(Data excerpts)
--------------------------------------------------
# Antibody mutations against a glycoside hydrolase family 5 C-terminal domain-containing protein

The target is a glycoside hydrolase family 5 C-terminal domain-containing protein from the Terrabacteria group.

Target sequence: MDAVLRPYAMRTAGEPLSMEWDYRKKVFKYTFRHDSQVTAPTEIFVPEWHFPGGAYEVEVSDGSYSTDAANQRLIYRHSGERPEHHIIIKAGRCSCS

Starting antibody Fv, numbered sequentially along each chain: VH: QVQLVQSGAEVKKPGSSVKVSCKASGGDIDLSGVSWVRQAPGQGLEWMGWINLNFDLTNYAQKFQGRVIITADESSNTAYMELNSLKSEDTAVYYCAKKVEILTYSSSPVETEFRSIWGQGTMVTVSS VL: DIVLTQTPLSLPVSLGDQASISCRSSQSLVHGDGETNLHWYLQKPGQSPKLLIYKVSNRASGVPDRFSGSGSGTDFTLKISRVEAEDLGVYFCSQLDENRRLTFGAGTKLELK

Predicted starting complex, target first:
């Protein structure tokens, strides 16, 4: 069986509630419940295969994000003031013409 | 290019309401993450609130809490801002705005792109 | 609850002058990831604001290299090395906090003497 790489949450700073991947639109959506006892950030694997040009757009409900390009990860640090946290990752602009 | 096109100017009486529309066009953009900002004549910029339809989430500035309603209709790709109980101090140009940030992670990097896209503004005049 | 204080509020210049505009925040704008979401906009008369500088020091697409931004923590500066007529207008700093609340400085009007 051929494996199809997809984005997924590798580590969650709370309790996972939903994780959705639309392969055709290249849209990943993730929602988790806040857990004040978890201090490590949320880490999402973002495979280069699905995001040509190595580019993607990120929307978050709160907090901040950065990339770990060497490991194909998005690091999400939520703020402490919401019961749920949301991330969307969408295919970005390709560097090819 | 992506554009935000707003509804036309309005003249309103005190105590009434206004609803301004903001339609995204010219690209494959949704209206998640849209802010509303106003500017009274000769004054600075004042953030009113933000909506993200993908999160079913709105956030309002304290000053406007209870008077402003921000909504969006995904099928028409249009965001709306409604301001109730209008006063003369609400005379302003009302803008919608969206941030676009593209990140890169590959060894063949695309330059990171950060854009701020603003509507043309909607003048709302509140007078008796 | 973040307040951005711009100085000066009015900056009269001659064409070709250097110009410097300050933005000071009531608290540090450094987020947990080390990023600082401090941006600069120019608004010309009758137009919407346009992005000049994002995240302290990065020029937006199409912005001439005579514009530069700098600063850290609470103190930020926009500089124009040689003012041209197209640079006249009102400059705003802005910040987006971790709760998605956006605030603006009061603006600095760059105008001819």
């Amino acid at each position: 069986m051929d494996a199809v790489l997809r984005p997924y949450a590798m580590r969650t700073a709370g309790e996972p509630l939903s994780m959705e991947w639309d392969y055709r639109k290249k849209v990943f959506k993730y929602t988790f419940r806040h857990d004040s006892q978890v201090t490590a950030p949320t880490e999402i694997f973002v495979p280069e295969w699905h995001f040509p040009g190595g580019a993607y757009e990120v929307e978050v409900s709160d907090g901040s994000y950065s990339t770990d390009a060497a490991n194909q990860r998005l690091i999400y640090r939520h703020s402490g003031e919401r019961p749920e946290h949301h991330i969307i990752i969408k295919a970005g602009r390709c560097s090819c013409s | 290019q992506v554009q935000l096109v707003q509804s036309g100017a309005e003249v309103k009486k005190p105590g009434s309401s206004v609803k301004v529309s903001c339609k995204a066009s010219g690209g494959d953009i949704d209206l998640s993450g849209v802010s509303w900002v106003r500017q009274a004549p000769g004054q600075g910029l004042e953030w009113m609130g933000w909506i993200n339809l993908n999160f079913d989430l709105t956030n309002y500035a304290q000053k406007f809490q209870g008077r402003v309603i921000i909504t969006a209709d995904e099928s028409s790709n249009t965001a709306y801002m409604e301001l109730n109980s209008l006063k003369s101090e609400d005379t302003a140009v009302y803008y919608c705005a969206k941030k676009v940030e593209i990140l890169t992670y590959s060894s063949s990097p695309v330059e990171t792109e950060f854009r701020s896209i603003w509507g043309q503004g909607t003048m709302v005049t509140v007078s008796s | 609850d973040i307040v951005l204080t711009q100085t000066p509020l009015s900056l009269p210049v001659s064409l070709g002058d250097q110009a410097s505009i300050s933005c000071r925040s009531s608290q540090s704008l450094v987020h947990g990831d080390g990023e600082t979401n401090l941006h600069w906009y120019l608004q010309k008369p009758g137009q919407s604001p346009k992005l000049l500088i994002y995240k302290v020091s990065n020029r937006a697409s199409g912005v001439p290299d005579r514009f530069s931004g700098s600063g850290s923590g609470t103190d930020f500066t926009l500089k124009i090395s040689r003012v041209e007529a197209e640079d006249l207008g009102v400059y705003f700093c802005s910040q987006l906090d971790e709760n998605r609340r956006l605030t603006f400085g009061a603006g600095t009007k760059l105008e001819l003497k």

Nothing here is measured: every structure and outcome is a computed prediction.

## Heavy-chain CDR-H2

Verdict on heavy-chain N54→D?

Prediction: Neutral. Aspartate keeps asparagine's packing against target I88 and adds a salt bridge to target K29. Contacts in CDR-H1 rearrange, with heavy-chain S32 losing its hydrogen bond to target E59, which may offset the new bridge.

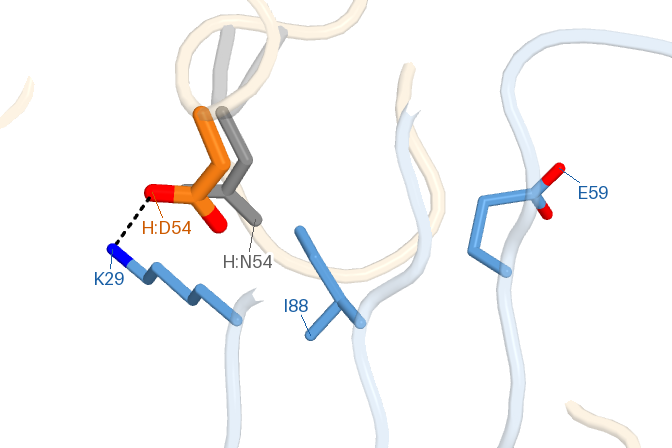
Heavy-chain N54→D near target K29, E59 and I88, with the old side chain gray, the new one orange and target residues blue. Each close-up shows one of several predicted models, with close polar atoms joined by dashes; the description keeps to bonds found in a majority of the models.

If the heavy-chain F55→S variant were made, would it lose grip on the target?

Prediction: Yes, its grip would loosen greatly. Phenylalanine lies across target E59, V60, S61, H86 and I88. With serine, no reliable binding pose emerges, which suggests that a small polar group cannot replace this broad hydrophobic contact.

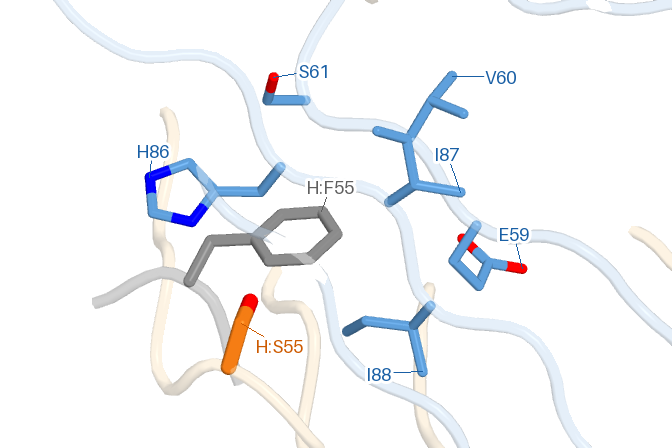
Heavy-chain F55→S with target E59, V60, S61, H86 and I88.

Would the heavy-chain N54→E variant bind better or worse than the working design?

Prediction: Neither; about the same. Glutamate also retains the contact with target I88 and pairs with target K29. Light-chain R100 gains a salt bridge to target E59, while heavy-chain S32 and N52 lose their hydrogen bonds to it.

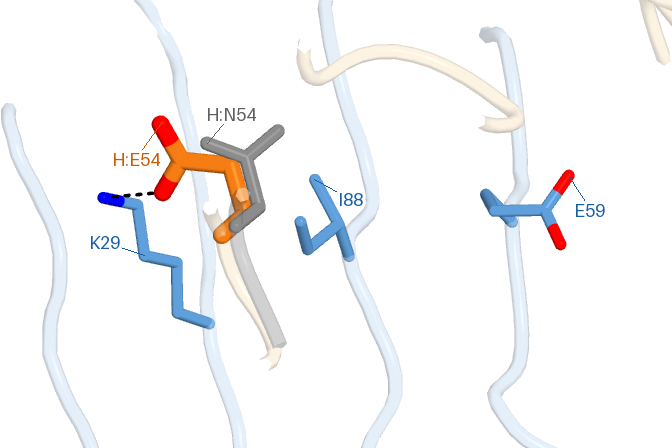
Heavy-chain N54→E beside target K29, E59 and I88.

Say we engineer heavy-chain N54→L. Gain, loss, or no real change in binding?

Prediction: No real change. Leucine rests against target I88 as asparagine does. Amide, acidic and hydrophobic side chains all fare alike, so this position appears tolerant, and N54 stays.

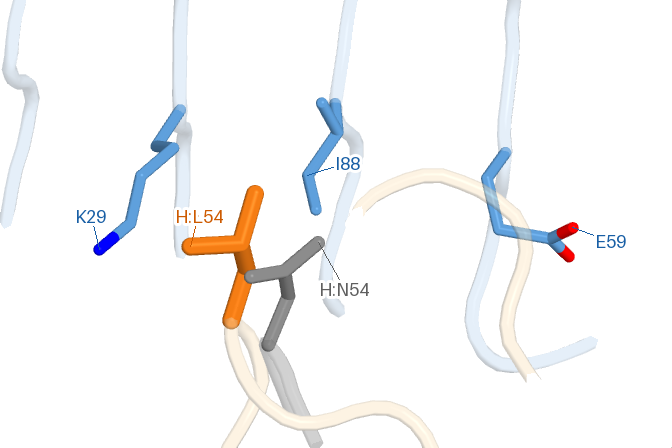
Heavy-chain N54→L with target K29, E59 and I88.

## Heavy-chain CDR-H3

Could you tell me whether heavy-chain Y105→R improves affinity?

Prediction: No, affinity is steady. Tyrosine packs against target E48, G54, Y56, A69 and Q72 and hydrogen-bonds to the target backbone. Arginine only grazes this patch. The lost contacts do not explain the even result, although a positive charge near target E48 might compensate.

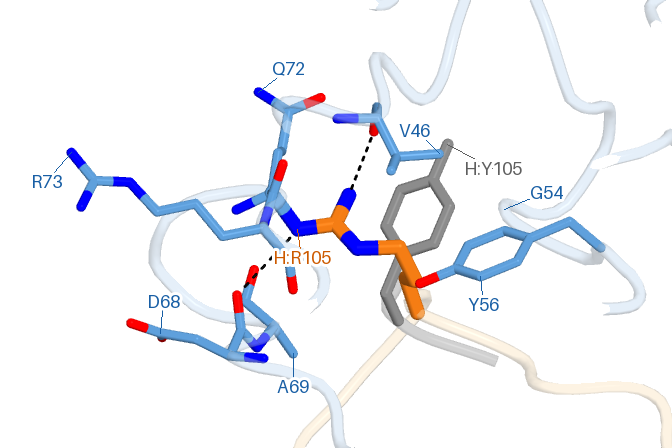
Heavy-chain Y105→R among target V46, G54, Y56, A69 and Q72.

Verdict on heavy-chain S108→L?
--------------------------------------------------
-- ASSIGNMENT --
Take the lines above from the first through the one containing "Predicted starting complex, target" and reproduce them exactly; include nothing else.

-- RESPONSE TO THE TASK --
# Antibody mutations against a glycoside hydrolase family 5 C-terminal domain-containing protein

The target is a glycoside hydrolase family 5 C-terminal domain-containing protein from the Terrabacteria group.

Target sequence: MDAVLRPYAMRTAGEPLSMEWDYRKKVFKYTFRHDSQVTAPTEIFVPEWHFPGGAYEVEVSDGSYSTDAANQRLIYRHSGERPEHHIIIKAGRCSCS

Starting antibody Fv, numbered sequentially along each chain: VH: QVQLVQSGAEVKKPGSSVKVSCKASGGDIDLSGVSWVRQAPGQGLEWMGWINLNFDLTNYAQKFQGRVIITADESSNTAYMELNSLKSEDTAVYYCAKKVEILTYSSSPVETEFRSIWGQGTMVTVSS VL: DIVLTQTPLSLPVSLGDQASISCRSSQSLVHGDGETNLHWYLQKPGQSPKLLIYKVSNRASGVPDRFSGSGSGTDFTLKISRVEAEDLGVYFCSQLDENRRLTFGAGTKLELK

Predicted starting complex, target first:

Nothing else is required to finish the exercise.